YOUR INSTRUCTIONS —
The answer must consist only of the lines in the records below from the line with "The result is" to the line with "## Step 6: p.Tyr32Asn", both included, copied word for word with every picture left out.

[INFORMATION SUPPLIED — start]

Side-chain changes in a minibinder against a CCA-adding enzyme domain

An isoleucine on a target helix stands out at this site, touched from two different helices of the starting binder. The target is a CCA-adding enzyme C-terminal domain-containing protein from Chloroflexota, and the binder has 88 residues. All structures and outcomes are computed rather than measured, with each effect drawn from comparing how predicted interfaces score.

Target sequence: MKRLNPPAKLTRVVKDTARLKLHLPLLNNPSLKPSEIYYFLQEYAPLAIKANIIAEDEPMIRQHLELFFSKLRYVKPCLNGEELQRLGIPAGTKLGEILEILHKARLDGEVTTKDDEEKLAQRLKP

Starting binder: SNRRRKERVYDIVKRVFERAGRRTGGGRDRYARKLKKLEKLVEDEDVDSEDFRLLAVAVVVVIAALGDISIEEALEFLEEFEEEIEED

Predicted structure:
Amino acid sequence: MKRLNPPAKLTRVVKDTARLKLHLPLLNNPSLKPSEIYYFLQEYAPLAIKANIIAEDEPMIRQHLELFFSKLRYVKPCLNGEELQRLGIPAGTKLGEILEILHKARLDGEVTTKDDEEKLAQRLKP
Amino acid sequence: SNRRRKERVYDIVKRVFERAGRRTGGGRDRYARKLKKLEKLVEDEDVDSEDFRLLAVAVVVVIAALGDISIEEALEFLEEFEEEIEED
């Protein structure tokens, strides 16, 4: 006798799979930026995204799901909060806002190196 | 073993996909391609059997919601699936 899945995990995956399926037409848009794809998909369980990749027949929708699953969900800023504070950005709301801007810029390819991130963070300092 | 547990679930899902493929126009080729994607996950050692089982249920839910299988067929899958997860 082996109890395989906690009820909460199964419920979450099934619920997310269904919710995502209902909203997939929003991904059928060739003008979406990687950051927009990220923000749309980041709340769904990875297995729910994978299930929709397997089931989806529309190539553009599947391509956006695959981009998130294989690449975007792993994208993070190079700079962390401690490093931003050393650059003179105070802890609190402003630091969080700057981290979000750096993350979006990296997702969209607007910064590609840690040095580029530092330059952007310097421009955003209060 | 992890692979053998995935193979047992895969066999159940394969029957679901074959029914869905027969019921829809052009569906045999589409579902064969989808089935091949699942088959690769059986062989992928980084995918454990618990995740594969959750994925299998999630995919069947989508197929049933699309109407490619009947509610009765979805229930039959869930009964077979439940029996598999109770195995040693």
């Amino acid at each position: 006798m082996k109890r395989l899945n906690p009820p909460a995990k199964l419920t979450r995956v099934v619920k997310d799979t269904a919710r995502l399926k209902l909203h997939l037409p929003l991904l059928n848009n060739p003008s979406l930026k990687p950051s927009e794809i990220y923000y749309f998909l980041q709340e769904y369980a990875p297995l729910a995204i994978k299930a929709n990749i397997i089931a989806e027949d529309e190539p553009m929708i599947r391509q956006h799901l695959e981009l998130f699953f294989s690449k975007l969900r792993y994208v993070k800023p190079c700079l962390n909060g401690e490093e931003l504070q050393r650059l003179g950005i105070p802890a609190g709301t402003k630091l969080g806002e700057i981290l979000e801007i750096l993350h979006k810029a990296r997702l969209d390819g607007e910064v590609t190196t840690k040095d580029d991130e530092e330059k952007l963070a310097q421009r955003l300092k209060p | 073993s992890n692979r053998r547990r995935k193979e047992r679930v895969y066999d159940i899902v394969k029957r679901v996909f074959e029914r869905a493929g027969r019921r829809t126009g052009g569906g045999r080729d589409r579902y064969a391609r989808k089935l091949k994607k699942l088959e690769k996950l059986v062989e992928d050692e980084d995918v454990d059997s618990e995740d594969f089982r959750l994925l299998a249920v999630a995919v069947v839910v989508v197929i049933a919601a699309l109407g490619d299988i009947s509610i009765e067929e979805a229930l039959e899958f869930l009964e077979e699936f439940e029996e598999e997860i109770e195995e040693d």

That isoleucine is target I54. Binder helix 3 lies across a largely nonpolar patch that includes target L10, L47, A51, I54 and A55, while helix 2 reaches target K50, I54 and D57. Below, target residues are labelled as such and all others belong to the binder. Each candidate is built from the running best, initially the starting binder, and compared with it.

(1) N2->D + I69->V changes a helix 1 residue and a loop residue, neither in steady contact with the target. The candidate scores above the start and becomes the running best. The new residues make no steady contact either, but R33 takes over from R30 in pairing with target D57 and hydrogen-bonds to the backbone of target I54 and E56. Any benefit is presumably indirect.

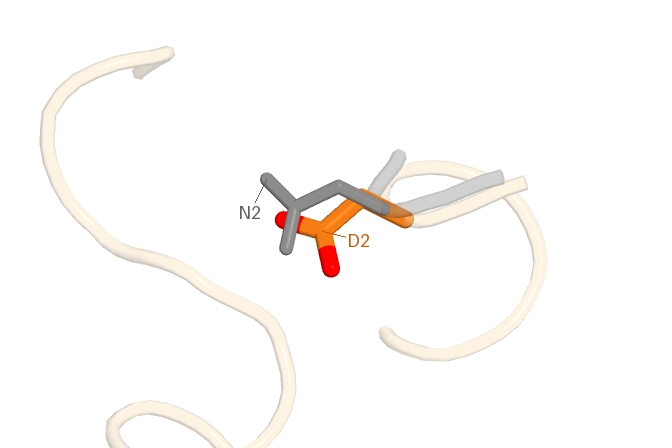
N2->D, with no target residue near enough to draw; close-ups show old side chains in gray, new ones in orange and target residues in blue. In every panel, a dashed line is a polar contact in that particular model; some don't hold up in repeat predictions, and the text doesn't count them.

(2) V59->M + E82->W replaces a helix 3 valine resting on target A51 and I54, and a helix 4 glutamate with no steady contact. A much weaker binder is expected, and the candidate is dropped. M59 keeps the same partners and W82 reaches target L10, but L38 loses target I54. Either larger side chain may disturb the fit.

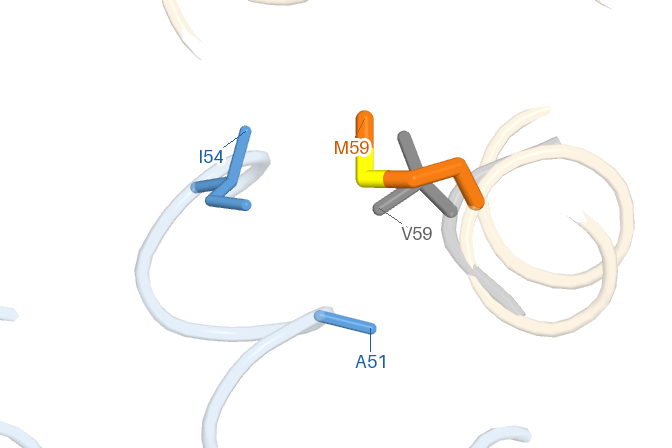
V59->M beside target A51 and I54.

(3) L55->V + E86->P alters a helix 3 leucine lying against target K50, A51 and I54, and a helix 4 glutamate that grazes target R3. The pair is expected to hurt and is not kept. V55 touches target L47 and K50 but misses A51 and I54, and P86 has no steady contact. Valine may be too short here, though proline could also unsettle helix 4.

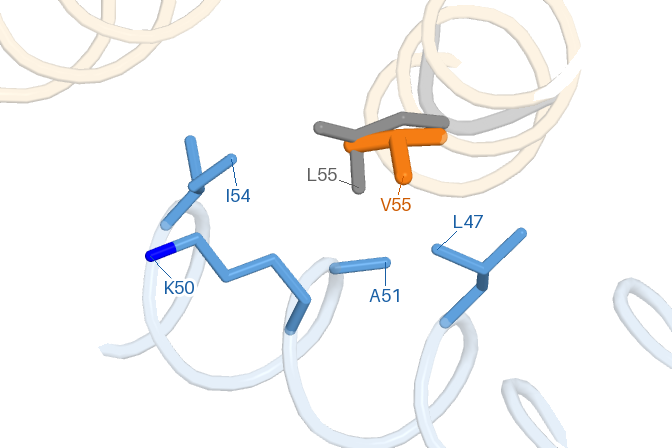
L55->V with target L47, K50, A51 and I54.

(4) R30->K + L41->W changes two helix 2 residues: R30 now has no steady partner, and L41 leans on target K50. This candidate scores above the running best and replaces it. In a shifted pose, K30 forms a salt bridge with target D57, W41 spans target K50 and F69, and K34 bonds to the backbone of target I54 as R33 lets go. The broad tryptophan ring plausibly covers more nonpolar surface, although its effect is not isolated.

[INFORMATION SUPPLIED — finish]
[INFORMATION SUPPLIED — start]

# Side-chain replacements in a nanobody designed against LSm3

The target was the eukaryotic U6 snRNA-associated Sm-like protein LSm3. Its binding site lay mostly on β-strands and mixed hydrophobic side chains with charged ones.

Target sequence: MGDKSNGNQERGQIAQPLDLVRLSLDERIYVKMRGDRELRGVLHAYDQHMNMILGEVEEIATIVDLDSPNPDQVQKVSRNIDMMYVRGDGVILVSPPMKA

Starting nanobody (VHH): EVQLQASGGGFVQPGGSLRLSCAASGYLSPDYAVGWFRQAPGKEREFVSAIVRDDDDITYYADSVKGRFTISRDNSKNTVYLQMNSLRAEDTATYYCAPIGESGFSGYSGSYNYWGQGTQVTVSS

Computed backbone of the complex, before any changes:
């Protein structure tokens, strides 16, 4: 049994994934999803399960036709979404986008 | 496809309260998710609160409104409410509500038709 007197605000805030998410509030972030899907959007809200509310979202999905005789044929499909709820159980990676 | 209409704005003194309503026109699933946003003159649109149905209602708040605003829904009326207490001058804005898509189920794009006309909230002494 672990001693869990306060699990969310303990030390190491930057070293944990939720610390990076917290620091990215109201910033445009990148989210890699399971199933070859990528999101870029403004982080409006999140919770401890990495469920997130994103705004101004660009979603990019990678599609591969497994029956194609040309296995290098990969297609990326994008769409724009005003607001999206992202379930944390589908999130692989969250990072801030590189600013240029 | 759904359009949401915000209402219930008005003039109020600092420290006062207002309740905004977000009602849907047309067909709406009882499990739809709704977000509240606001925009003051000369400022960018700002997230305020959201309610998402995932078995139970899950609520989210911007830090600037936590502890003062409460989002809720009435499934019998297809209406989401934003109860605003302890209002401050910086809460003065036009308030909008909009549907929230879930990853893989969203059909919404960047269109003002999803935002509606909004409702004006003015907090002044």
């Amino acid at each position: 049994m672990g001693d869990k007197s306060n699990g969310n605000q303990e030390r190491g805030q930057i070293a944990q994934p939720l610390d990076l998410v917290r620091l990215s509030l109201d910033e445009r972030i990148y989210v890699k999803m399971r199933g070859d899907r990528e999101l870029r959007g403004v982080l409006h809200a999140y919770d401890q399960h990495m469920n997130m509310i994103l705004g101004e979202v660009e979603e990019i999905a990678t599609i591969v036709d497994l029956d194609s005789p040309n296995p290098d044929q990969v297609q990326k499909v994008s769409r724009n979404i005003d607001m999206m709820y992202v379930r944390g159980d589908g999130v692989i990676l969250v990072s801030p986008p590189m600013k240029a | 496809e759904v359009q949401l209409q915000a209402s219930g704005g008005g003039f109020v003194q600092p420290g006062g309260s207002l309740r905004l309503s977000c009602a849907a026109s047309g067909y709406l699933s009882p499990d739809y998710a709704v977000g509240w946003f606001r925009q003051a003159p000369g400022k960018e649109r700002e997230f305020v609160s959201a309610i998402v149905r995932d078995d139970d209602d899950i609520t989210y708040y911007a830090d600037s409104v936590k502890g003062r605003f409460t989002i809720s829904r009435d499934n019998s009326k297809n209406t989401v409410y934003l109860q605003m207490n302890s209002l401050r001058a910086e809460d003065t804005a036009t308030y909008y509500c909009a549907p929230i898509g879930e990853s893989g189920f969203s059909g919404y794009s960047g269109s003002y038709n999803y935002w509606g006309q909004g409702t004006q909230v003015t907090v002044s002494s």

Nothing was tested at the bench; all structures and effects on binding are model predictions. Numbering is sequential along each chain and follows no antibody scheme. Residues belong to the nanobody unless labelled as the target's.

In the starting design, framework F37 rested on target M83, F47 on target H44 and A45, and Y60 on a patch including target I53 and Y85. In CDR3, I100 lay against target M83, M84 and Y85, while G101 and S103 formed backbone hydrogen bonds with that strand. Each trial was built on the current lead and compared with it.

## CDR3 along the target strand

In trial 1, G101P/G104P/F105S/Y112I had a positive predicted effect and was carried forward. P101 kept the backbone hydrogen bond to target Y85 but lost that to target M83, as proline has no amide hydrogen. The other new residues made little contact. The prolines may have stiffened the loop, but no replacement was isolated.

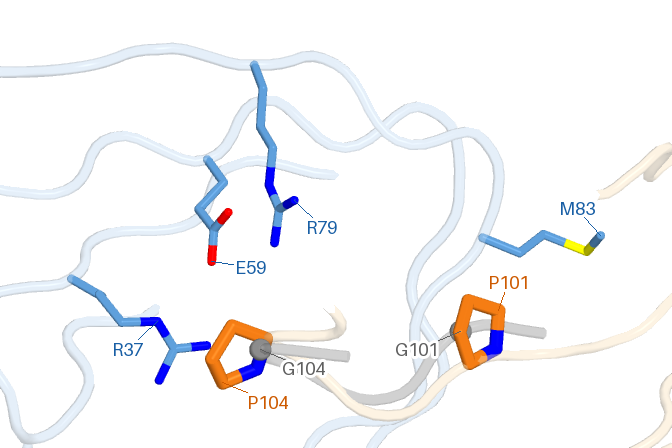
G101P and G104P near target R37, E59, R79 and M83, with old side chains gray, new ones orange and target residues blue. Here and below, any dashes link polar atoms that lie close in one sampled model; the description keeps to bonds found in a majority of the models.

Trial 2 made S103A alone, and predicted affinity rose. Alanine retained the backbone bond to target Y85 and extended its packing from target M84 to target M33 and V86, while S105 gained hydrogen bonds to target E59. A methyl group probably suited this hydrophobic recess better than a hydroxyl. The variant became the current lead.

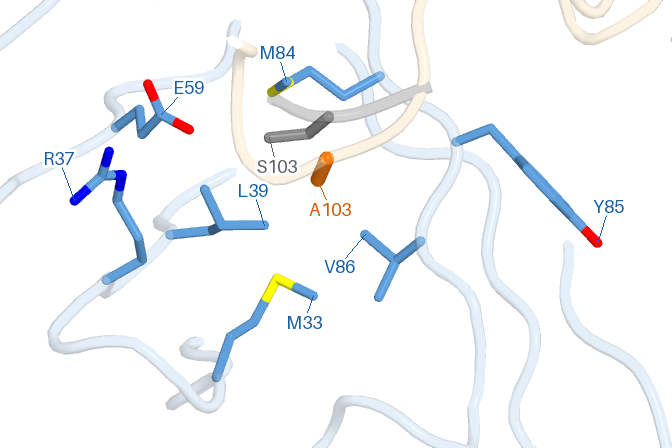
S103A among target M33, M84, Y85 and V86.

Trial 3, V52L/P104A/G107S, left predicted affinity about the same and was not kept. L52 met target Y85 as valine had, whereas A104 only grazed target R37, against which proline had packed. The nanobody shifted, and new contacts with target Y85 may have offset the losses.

[INFORMATION SUPPLIED — finish]
[INFORMATION SUPPLIED — start]

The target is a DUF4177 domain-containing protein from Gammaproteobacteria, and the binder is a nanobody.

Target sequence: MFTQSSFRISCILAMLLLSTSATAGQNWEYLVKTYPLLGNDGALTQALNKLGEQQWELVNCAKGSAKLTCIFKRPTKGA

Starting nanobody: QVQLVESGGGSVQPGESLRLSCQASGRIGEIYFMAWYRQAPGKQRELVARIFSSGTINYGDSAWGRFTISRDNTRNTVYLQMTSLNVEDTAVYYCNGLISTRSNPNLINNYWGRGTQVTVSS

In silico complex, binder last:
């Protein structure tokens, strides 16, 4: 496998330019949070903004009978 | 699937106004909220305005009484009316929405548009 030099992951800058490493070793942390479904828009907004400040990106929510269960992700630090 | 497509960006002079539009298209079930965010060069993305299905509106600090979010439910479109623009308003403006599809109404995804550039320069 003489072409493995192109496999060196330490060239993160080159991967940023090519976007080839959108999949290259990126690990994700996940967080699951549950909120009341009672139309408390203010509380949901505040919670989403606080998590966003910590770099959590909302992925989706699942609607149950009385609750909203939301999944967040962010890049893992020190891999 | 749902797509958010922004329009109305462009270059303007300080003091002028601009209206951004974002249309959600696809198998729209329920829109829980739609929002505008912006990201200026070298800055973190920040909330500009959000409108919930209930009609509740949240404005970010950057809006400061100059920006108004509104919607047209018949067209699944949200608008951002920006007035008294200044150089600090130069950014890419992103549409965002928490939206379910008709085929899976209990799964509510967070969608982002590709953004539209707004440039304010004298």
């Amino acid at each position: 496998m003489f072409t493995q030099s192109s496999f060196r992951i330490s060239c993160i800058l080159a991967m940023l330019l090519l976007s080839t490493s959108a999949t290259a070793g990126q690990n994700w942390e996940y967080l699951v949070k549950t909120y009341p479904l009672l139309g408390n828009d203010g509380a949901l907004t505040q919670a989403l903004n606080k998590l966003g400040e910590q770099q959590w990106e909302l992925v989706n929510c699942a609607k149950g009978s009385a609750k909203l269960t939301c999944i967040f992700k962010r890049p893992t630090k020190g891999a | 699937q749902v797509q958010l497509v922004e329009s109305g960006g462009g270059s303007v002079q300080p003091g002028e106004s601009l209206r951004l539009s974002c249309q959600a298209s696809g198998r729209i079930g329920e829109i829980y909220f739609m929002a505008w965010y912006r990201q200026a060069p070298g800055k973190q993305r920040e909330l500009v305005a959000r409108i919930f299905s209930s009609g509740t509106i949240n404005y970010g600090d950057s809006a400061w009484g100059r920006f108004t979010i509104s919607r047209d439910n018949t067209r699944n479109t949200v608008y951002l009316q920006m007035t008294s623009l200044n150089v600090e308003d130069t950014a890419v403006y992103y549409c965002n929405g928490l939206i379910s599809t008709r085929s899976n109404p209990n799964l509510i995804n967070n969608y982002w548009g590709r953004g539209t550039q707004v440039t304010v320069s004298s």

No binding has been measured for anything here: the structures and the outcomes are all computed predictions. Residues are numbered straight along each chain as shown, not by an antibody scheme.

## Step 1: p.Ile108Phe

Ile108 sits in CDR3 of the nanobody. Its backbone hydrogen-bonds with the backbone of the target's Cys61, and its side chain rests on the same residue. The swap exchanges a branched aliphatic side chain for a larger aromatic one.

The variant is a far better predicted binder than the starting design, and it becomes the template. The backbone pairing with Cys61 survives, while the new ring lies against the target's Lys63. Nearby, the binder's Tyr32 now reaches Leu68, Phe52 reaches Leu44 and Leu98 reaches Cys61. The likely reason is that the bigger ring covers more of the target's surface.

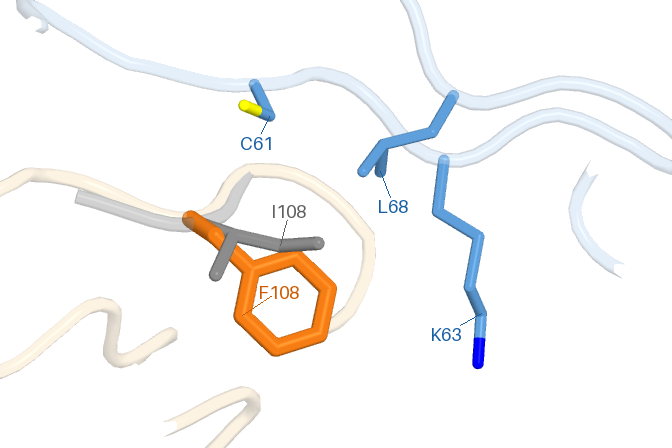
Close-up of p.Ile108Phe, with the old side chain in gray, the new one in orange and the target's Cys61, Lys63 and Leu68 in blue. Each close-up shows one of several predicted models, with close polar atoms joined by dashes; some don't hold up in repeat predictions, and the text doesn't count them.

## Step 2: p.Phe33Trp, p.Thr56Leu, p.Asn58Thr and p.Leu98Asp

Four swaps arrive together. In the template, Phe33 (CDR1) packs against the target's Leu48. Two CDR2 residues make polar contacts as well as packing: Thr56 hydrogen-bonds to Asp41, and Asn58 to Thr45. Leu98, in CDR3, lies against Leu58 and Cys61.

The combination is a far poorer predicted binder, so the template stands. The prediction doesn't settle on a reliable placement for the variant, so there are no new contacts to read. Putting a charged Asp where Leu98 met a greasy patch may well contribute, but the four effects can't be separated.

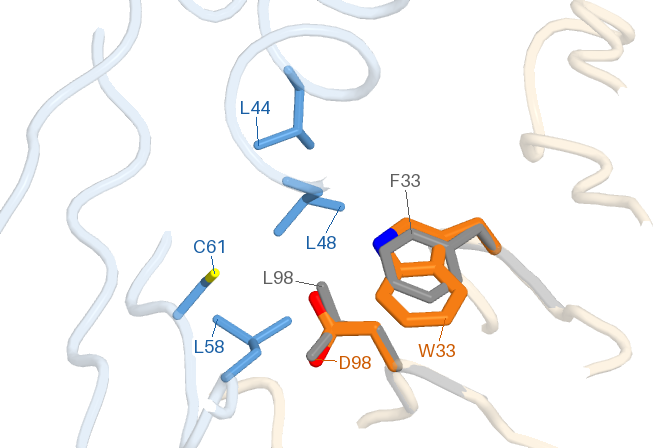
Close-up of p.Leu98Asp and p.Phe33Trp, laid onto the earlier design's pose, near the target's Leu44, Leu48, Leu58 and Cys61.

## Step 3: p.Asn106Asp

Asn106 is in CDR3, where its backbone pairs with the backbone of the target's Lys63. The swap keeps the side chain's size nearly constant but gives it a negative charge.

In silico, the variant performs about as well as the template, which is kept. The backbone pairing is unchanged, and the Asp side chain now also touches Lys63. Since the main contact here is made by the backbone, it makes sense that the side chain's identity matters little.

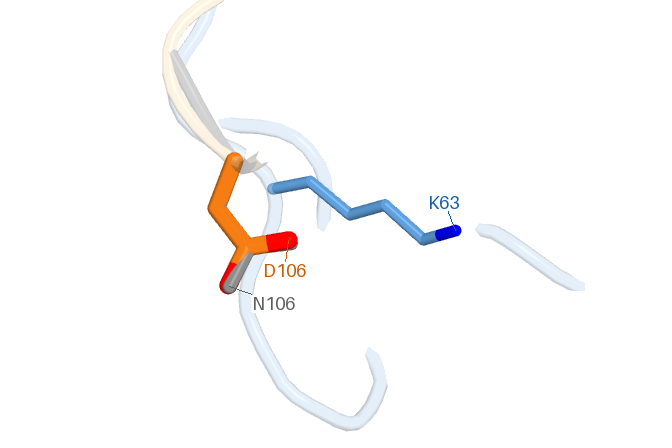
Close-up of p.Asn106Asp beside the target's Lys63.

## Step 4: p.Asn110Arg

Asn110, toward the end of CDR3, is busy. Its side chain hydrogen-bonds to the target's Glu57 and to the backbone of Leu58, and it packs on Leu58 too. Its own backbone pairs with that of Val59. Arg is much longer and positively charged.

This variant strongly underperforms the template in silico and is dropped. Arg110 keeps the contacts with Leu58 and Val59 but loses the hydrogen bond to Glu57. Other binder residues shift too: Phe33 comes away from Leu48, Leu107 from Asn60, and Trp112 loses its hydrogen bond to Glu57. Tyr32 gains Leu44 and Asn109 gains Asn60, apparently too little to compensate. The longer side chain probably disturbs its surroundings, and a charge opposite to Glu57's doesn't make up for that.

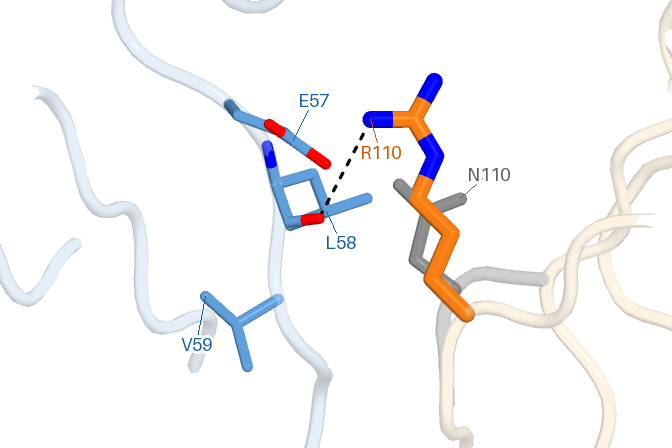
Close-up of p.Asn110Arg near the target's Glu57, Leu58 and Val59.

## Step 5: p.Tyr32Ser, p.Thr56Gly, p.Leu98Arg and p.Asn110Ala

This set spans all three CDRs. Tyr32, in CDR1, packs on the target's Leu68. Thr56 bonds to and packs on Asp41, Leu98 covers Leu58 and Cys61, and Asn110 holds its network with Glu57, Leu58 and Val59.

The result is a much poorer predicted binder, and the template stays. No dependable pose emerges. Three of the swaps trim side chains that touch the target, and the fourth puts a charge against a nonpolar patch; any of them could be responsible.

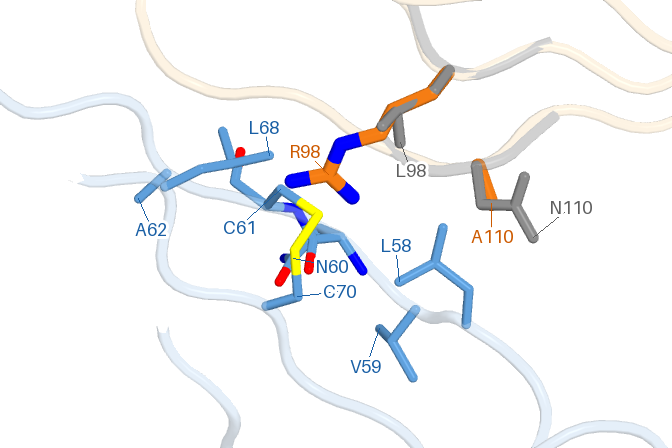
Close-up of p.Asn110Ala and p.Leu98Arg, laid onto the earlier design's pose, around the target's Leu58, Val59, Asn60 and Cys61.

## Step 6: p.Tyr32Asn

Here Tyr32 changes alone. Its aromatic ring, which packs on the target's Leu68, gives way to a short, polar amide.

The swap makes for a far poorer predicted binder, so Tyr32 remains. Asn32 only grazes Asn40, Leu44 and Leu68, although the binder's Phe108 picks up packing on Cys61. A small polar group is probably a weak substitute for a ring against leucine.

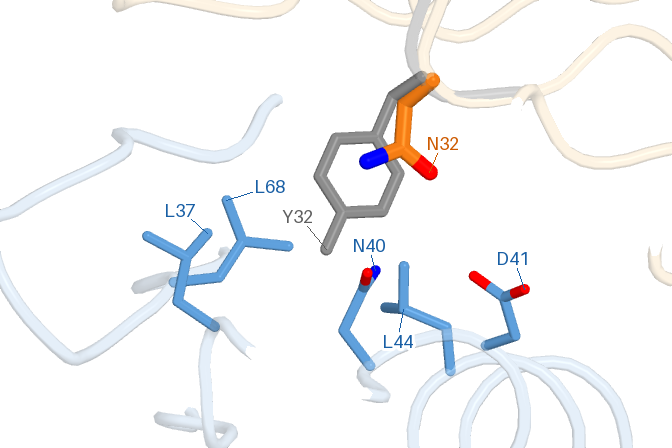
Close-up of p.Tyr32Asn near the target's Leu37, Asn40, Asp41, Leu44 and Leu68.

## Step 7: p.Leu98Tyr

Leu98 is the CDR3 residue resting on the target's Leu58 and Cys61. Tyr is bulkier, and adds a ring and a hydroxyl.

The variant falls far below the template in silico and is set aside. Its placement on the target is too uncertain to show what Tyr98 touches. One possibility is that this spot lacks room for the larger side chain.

[INFORMATION SUPPLIED — finish]

EXPECTED ANSWER —
The result is a much poorer predicted binder, and the template stays. No dependable pose emerges. Three of the swaps trim side chains that touch the target, and the fourth puts a charge against a nonpolar patch; any of them could be responsible.

Close-up of p.Asn110Ala and p.Leu98Arg, laid onto the earlier design's pose, around the target's Leu58, Val59, Asn60 and Cys61.

## Step 6: p.Tyr32Asn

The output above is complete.